Na maior parte desses países, já é permitida a escolha entre nomear o recém-nascido unicamente com o sobrenome do pai, unicamente com o da mãe, ou ainda dar-lhe os dois sobrenomes, na ordem desejada pelos pais. Em geral, em caso de pais casados, a decisão é tomada quando nasce o primeiro filho. Feita essa escolha, os filhos(as) seguintes terão de receber o(s) mesmo(s) nome(s), na mesma ordem. É o caso da lei alemã, por exemplo.

Na Itália, até outro dia, era inconcebível alguém levar o sobrenome da mãe – exceto no caso de o pai ser desconhecido. Isso começou a mudar. Faz alguns meses, a Corte Constitucional deu um parecer pouco habitual: mostrou-se favorável à adaptação da Itália aos novos tempos.

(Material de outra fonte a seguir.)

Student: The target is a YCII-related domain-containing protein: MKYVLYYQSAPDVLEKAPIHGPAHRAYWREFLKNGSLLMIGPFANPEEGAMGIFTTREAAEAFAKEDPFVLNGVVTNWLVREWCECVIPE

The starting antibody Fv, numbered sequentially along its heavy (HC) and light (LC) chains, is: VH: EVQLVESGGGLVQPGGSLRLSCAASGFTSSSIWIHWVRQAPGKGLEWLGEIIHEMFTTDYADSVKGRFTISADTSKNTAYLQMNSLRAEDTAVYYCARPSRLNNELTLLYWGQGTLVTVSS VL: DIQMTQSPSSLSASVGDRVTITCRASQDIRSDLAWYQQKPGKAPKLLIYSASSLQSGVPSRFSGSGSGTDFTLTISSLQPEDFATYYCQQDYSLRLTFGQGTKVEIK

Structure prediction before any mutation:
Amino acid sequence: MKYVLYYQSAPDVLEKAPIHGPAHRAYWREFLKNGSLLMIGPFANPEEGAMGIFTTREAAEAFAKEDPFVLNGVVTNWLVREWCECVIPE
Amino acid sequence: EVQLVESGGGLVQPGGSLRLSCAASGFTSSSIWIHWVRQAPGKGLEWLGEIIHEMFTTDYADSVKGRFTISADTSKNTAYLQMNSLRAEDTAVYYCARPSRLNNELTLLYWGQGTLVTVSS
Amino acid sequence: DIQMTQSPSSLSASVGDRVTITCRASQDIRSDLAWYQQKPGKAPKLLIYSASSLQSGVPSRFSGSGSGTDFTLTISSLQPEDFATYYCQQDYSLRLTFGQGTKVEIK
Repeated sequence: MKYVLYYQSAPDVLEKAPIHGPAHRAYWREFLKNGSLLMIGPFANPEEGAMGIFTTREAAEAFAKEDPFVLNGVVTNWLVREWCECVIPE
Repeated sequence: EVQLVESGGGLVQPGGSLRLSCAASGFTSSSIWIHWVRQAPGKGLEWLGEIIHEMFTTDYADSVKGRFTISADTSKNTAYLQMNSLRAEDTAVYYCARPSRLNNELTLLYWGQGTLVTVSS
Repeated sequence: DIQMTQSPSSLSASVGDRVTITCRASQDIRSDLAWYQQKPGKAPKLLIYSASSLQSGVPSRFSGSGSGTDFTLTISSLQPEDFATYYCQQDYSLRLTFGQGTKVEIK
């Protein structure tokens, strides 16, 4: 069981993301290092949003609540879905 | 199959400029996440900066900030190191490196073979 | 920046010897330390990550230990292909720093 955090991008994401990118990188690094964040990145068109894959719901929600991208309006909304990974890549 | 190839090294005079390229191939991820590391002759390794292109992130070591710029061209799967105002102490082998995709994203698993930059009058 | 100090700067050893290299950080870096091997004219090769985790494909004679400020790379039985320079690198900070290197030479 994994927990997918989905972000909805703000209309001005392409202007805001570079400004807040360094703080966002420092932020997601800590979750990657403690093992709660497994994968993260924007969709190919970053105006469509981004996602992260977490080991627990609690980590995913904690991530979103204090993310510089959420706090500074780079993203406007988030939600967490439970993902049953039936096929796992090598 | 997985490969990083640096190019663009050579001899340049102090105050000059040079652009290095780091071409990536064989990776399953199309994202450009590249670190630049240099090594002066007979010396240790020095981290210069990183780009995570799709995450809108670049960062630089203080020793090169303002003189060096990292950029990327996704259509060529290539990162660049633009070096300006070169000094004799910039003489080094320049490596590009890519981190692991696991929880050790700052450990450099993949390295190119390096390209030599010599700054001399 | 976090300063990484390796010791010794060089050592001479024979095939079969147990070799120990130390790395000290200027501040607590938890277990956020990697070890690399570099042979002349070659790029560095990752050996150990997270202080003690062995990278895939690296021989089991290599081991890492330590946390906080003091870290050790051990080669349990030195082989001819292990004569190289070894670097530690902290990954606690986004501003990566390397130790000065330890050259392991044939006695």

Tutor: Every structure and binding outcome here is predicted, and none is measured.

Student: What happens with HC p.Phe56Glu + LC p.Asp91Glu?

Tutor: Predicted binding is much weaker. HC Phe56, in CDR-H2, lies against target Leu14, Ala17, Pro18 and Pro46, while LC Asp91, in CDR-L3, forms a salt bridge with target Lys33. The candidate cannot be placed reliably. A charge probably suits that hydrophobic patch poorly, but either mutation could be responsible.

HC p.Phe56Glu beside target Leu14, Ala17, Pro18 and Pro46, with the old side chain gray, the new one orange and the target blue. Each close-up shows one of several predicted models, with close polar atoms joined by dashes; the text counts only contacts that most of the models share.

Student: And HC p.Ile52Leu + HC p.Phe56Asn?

Considerou que o costume de dar automaticamente ao recém-nascido o sobrenome paterno, deixando o materno de lado, é “discriminatório e prejudicial à identidade” da criança. Acrescentou que os pais deveriam ser autorizados a escolher o sobrenome da criança. A Corte vê com bons olhos a atribuição, aos futuros cidadãos, de sobrenome formado pelo do pai acoplado ao da mãe, na ordem que o casal preferir. Naturalmente, os pais estão livres de decidir dar apenas um dos sobrenomes, o do pai ou o da mãe.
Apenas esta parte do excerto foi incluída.